In the evolving world of technology, ensuring that textual data maintains its originality and authenticity is of utmost importance. This blog article will guide you through the process of building a RESTful API that performs similarity checks on documents using Natural Language Processing (NLP). We will dive into Docker deployment for seamless execution.
Introduction
When we talk about document similarity, we refer to how closely related two pieces of text are in terms of their semantic meanings and concepts. This is crucial in areas such as plagiarism detection. Therefore, building an API that can efficiently check text similarity will bolster our tools for maintaining content integrity.
Objective
The primary goal of this API is to handle text similarity checks specifically focusing on plagiarism detection. This means understanding and comparing documents based on their content, which can enhance systems like educational assessments and editorial processes.
API Architecture
The API involves several endpoints, each responsible for a specific function, described below:
- Register a user: register (POST) – Requires username, password; Status Codes: 200: OK, 301: INVALID USERNAME
- Detect similarity of documents: detect (POST) – Requires username, password, text1, text2; Status Codes: 200: OK; RETURN SIMILARITY, 301: INVALID USERNAME, 302: INVALID PASSWORD, 303: OUT OF TOKENS
- Refill tokens: refill (POST) – Requires username, admin_pw, refill_amount; Status Codes: 200: OK, 301: INVALID USERNAME, 304: INVALID ADMIN_PW
Requirements
To build this API, you’ll need to ensure you have the following tools in place:
- spaCy: An open-source software library for advanced NLP. It simplifies Python processing.

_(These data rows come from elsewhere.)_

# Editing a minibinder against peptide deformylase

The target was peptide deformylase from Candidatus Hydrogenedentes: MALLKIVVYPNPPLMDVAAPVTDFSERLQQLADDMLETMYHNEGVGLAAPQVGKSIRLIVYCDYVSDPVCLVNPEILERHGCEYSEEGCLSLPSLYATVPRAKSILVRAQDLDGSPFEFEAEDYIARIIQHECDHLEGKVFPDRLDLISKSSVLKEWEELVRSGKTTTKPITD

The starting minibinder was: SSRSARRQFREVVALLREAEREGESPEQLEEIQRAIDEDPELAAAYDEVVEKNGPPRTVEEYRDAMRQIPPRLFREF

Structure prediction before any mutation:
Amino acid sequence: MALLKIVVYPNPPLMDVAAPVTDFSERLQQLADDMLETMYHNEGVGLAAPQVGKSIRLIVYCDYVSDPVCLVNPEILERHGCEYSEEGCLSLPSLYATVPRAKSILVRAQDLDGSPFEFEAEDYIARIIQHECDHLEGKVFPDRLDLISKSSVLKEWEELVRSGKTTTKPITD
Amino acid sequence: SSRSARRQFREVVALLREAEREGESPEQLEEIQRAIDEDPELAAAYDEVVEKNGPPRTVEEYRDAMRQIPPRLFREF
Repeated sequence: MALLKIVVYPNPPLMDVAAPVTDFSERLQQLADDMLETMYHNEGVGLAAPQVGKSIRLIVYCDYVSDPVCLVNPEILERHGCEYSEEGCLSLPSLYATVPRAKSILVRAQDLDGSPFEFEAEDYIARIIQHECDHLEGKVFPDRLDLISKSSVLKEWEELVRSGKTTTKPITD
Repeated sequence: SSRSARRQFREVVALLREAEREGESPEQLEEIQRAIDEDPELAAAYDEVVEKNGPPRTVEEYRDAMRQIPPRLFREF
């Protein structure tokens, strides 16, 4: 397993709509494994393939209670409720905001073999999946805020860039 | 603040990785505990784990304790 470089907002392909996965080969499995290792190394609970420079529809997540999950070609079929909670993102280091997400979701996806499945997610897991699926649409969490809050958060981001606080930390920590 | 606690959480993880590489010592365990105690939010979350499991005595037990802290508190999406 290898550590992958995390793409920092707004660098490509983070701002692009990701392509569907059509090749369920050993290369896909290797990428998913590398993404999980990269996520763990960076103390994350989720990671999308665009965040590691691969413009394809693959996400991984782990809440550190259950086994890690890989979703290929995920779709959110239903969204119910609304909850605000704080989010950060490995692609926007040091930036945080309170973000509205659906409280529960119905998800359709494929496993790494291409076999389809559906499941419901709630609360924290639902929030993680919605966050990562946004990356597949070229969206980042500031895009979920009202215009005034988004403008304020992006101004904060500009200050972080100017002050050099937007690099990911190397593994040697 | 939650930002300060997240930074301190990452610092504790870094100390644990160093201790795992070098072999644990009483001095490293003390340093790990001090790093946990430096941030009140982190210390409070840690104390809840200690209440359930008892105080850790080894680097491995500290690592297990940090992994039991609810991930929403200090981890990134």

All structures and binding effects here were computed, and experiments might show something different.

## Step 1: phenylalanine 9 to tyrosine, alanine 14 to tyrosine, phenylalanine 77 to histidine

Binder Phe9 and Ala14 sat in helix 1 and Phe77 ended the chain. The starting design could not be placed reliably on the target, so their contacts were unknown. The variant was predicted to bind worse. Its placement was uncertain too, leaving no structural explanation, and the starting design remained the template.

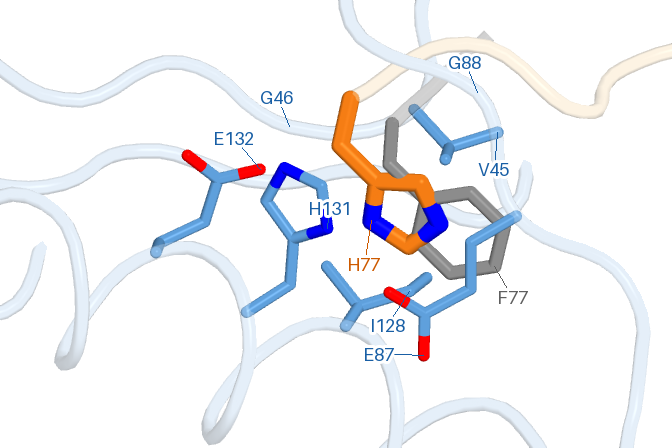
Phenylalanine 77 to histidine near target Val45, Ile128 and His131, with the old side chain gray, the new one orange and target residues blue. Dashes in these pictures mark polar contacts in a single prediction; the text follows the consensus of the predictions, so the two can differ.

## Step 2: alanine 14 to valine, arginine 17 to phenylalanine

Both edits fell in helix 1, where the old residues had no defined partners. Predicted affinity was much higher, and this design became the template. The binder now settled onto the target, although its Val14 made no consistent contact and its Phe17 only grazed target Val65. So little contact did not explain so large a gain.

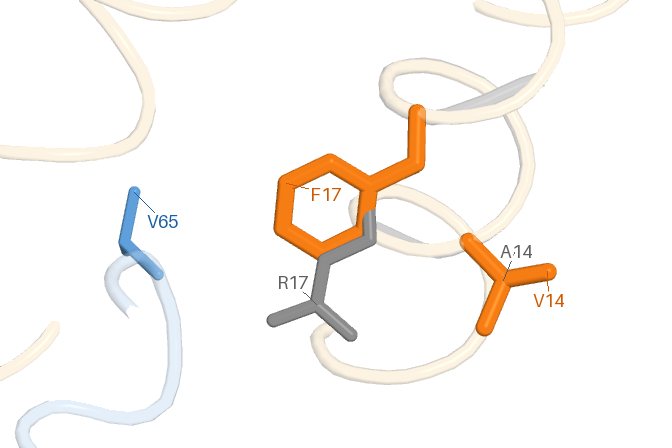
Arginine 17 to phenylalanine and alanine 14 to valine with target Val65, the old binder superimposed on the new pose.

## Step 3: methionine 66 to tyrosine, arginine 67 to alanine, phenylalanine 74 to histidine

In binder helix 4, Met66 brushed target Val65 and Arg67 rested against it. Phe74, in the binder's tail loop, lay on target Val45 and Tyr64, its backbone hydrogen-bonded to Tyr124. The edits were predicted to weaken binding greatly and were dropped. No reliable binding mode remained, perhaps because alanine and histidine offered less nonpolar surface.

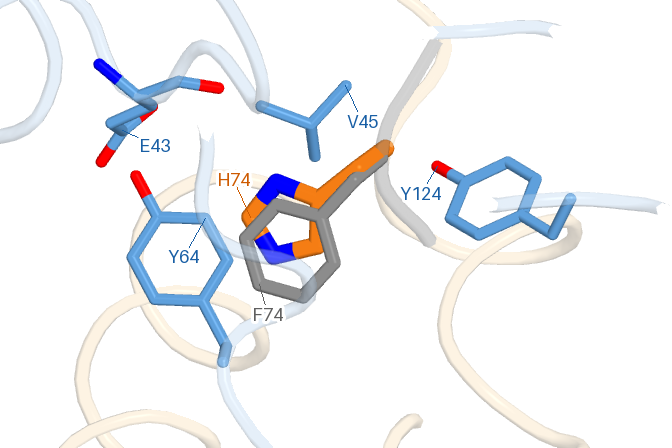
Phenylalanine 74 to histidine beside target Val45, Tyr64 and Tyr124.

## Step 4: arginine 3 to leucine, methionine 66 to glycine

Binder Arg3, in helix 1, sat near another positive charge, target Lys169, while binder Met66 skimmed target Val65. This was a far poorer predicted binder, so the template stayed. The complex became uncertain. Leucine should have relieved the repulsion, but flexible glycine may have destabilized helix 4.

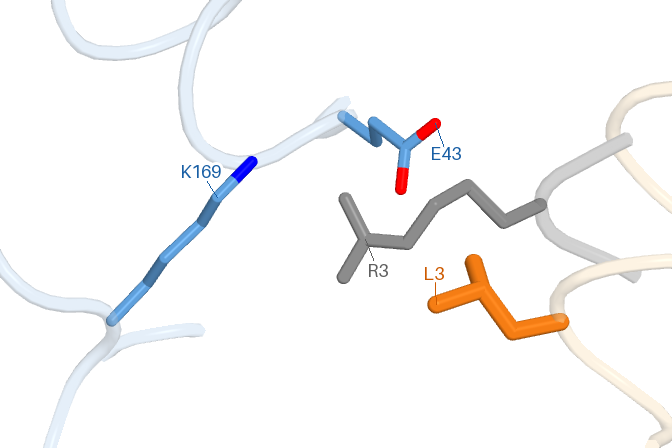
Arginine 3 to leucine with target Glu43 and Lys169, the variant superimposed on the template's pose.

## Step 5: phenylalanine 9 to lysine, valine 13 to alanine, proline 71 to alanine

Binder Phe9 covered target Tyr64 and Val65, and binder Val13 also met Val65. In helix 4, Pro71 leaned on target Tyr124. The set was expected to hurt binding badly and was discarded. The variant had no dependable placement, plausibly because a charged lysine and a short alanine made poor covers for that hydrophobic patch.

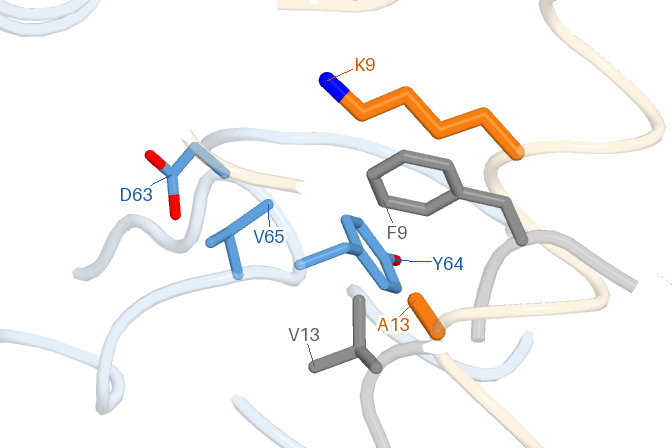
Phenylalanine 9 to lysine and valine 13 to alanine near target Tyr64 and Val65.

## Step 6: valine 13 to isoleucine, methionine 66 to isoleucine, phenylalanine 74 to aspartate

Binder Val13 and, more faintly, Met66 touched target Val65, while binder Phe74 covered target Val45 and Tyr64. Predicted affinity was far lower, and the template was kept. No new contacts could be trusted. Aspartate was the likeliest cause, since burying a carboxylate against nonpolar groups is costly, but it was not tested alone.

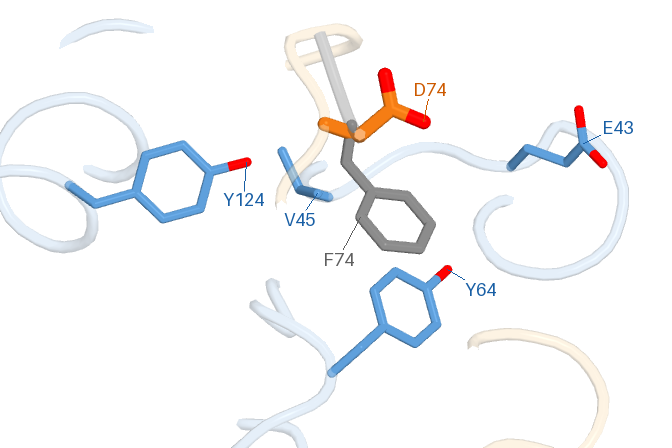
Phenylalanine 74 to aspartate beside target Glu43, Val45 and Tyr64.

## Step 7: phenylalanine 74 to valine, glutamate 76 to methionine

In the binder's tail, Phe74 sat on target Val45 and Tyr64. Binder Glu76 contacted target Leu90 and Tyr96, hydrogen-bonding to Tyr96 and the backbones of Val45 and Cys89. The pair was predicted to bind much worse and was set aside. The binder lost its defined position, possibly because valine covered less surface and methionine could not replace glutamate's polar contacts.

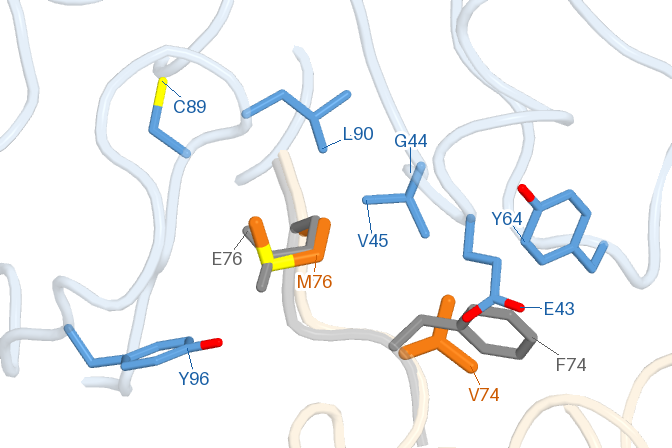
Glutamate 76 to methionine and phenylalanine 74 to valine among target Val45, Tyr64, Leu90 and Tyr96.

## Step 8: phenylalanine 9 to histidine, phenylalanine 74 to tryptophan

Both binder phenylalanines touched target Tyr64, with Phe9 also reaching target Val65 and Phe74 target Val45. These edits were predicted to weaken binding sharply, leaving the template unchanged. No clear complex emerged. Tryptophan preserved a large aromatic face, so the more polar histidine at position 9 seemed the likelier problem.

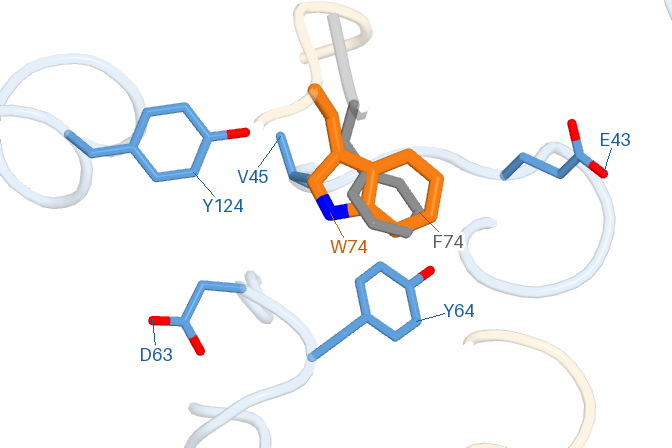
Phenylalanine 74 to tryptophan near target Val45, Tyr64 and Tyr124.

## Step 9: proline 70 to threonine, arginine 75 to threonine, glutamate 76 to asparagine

- Flask Framework: Check how to install and run the Flask framework. Also, refer to this detailed guide.
- PyMongo: A Python distribution containing tools for working with MongoDB.
- Docker: Containerization platform for packaging applications.
- Docker-compose.yml: For orchestrating Docker containers.
Building the API
Now, let’s delve into the technical aspects of constructing our API. Think of the API as a restaurant where:
- Your users are the patrons (hungry customers) who want specific meals (similarity checks).
- The API endpoints represent the kitchen stations where different types of food (requests) are prepared – one for user registration, one for similarity detection, and another for refilling requests.
- The actual cooking (execution of the API) happens only when orders come in (requests are made) and the chefs (your server functions) take care of the rest!
Troubleshooting
If you encounter issues while setting up or running the API, consider the following pointers:
- Ensure that all dependencies are correctly installed.
- Double-check your API endpoints for proper routing.
- Check the configurations in your Docker-compose file for any discrepancies.
- Review your MongoDB connection settings.
- If you have questions or issues, feel free to reach out for help. For more insights, updates, or to collaborate on AI development projects, stay connected with fxis.ai.
Conclusion
Congratulations! You’ve learned to create a RESTful API aimed at checking document similarity using NLP techniques. At fxis.ai, we believe that such advancements are crucial for the future of AI, as they enable more comprehensive and effective solutions. Our team is continually exploring new methodologies to push the envelope in artificial intelligence, ensuring that our clients benefit from the latest technological innovations.